Worker Responsibilities 

  1. If there is an indication of a substance use disorder or chemical dependency, notify the ABD/PWA/HEN Referral recipient that they must complete a chemical dependency assessment using the 14-529 (ABD) or 14-527 (HEN Referral).
  2. If the chemical dependency assessment indicates a need for treatment, notify the ABD/PWA/HEN Referral recipient that they must participate in treatment using the 14-529 (ABD) or 14-527 (HEN Referral).
  3. Track participation in the chemical dependency assessment and treatment using the CD Treatment tab of the ICMS Case Plan screen. Treatment monitoring is required for all recipients assessed as in need of substance use disorder or chemical dependency treatment.
  4. If the recipients fails to follow through with an assessment or treatment, send the 14-522 (ABD) or 14-528 (HEN Referral).
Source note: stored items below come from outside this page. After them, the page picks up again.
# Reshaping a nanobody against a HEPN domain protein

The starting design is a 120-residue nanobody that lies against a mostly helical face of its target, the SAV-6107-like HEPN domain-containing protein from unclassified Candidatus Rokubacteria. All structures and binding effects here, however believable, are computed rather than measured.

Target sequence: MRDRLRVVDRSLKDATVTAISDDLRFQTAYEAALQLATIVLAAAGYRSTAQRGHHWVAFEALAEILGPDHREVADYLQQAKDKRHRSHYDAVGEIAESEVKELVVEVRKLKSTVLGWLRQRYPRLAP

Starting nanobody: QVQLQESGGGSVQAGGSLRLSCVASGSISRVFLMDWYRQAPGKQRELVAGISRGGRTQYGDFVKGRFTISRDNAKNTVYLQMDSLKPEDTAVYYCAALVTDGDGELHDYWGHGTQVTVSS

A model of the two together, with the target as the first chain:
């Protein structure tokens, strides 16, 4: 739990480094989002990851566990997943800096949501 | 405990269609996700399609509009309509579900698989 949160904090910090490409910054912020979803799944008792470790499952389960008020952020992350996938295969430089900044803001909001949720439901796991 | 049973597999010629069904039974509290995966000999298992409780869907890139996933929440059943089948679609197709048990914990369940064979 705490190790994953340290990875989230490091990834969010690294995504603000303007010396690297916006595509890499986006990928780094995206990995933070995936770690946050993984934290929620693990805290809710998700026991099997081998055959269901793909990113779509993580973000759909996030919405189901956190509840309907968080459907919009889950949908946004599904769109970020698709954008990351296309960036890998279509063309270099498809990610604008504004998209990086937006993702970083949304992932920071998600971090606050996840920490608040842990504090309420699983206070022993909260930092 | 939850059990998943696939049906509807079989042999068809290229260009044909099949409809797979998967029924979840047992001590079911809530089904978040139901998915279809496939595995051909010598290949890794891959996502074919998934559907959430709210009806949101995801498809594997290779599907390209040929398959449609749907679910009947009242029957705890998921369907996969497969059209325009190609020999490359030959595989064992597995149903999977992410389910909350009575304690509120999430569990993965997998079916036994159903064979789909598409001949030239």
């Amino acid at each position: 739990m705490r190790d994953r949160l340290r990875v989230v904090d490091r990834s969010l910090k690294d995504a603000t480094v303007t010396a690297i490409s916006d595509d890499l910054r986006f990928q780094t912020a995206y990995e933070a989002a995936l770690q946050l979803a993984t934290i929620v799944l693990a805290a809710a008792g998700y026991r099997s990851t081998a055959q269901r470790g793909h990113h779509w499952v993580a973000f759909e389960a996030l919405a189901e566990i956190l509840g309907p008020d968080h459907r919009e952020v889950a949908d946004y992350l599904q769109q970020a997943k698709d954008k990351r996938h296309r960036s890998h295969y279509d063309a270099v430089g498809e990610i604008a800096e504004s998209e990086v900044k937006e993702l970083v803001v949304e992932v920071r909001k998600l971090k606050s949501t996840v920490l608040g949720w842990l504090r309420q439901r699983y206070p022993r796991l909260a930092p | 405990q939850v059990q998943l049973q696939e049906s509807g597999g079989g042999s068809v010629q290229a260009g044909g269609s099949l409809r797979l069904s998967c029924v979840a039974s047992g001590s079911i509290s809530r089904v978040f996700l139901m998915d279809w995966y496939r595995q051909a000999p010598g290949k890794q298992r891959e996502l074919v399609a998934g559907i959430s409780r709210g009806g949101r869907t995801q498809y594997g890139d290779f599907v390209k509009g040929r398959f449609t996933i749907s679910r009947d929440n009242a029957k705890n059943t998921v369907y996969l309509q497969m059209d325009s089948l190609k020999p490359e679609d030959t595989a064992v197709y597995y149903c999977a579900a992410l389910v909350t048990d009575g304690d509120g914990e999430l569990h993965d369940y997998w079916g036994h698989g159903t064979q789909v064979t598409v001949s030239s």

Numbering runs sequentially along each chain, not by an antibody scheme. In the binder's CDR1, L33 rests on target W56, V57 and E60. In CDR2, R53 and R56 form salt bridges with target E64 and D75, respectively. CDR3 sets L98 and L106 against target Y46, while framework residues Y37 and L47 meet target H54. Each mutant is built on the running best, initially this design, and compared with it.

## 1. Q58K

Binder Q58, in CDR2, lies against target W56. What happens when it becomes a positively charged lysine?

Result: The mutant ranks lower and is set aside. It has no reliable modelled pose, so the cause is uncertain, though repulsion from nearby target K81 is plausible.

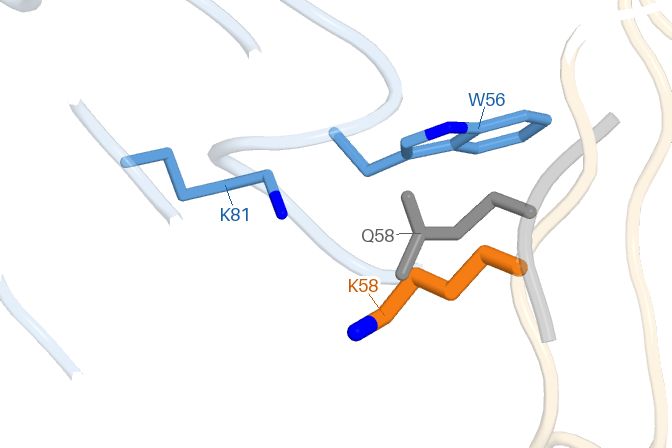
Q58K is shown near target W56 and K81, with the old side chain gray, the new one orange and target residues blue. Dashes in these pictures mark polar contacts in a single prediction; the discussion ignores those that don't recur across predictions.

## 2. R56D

If the recipient does not respond to the 14-522 (ABD) or 14-528 (HEN Referral), assume non-cooperation without good cause.
  5. Good cause for failure to complete a chemical dependency assessment or treatment is limited to the following:
    • The recipient’s physical or mental impairment prevents them from participating based on a review of available objective medical evidence;
    • The outpatient substance use disorder or chemical dependency treatment the recipient needs is not available in the county where they reside; or
    • The inpatient substance use disorder or chemical dependency treatment the recipient needs is not available in an area they can reasonably access.
  6. If the recipient fails to follow through with a chemical dependency assessment or treatment without good cause, terminate ABD/PWA/HEN Referral using ACES Reason Code 578.
  7. The individual remains ineligible for the ABD/PWA/HEN Referral programs until they reapply and provide proof they have resolved their non-cooperation status.